原题链接在这里：https://leetcode.com/problems/max-consecutive-ones-ii/

题目：

Given a binary array, find the maximum number of consecutive 1s in this array if you can flip at most one 0.

Example 1:

Input: [1,0,1,1,0]
Output: 4
Explanation: Flip the first zero will get the the maximum number of consecutive 1s.
    After flipping, the maximum number of consecutive 1s is 4.

Note:

• The input array will only contain 0 and 1.
• The length of input array is a positive integer and will not exceed 10,000

Follow up:
What if the input numbers come in one by one as an infinite stream? In other words, you can't store all numbers coming from the stream as it's too large to hold in memory. Could you solve it efficiently?

题解：

是Max Consecutive Ones进阶题目.

用快慢指针. 每当nums[runner]是0时, zero count 加一.

When zero count 大于可以flip最大数目时, move walker, 每当nums[walker]等于0, zero count 减一直到zero count 等于k.
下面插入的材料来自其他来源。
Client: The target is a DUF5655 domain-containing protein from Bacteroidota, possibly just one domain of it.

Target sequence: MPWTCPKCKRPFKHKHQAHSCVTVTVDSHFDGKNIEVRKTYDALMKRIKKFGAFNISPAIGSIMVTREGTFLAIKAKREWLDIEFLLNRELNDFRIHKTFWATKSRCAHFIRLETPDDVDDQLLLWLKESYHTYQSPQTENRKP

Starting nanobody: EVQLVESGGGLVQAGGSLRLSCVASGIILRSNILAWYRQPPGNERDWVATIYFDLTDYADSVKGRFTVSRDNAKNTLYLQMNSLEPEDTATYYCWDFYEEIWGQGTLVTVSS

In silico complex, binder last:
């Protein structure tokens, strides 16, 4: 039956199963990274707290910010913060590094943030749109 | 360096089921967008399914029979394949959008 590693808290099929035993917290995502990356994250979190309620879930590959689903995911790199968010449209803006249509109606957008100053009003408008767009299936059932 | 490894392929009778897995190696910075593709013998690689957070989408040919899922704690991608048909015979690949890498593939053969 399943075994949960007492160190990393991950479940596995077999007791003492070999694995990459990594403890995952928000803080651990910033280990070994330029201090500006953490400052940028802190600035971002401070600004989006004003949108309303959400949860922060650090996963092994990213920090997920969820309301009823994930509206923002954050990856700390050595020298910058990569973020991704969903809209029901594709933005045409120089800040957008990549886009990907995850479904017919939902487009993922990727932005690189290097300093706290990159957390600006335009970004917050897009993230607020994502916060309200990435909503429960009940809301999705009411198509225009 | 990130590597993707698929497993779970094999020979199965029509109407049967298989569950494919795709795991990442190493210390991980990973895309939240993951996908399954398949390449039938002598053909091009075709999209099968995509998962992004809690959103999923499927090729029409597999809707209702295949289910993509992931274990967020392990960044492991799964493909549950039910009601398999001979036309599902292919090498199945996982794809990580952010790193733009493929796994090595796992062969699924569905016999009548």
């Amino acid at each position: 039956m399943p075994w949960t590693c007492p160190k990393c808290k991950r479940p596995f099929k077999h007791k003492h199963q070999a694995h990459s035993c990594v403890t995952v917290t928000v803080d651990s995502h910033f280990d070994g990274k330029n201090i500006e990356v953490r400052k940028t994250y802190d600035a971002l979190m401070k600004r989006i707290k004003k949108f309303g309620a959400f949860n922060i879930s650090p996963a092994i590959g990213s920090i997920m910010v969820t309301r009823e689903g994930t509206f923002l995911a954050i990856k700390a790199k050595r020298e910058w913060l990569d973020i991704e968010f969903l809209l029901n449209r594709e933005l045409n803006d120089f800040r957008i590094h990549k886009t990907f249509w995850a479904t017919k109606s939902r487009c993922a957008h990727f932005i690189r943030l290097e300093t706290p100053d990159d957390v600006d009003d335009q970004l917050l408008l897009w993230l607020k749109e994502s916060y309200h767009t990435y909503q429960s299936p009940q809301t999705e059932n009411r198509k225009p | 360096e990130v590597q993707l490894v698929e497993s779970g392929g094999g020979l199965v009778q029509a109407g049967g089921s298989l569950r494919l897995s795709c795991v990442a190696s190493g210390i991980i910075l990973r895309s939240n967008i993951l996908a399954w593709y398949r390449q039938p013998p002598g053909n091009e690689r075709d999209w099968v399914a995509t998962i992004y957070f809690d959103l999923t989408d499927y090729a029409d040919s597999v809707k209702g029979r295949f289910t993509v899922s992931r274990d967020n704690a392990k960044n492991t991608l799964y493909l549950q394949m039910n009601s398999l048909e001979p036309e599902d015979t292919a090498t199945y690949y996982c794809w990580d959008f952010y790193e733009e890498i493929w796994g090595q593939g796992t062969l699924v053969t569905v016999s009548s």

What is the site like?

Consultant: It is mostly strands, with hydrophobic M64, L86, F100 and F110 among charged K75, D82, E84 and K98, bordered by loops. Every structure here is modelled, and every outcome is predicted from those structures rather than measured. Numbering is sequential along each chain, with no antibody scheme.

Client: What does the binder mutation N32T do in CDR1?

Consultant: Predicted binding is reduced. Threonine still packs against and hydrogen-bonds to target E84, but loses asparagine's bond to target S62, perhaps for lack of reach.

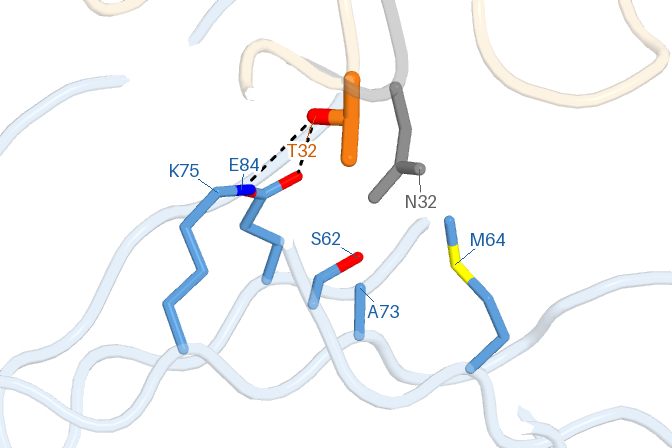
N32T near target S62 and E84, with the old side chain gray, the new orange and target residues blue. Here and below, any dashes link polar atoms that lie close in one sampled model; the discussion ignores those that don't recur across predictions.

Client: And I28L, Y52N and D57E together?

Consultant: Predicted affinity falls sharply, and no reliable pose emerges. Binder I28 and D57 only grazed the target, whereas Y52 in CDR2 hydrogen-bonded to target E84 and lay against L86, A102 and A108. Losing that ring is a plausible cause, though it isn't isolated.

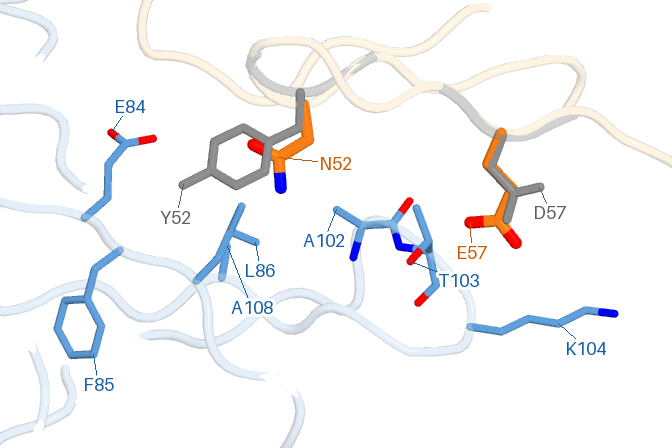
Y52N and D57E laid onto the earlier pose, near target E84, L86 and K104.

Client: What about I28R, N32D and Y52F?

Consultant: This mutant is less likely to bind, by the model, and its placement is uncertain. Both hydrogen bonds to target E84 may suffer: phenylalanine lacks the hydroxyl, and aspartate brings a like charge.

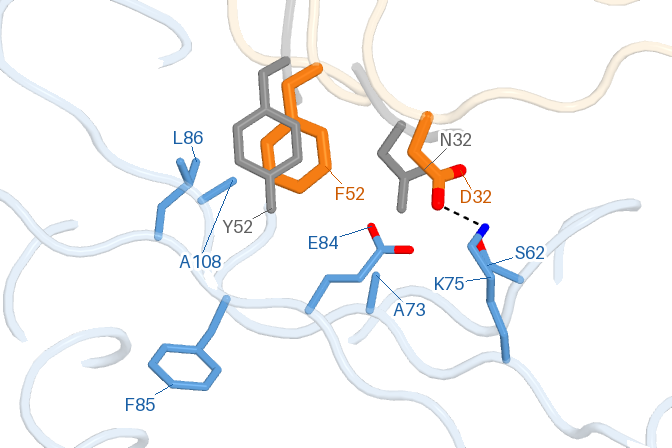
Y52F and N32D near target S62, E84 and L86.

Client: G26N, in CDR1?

同时维护最大值res = Math.max(res, runner-walker).

Time Complexity: O(nums.length). Space: O(1).

AC Java:

class Solution {
    public int findMaxConsecutiveOnes(int[] nums) {
        if(nums == null || nums.length == 0){
            return 0;
        }
        
        int res = 0;
        int count = 0;
        int walker = 0;
        int runner = 0;
        while(runner < nums.length){
            if(nums[runner++] != 1){
                count++;
            }
            
            while(count > 1){
                if(nums[walker++] != 1){
                    count--;
                }
            }
            
            res = Math.max(res, runner-walker);
        }
        
        return res;
    }
}

Follow up说input是infinite stream, 不能把整个array放在memory中.

When calculating res, can't move walker, since stream may be out of memory already.

可以只用queue来记录等于0的index即可. 当queue.size() > k表示0的数目超过了可以flip的最大值，所以要dequeue.

Time Complexity: O(n). Space: O(k).

AC Java:

class Solution {
    public int findMaxConsecutiveOnes(int[] nums) {
        if(nums == null || nums.length == 0){
            return 0;
        }
        
        int res = 0;
        int walker = 0;
        int runner = 0;
        LinkedList<Integer> que = new LinkedList<>();
        while(runner < nums.length){
            if(nums[runner++] != 1){
                que.add(runner);
            }
            
            while(que.size() > 1){
                walker = que.poll();
            }
            
            res = Math.max(res, runner-walker);
        }
        
        return res;
    }
}

类似Longest Substring with At Most Two Distinct Characters, Max Consecutive Ones III.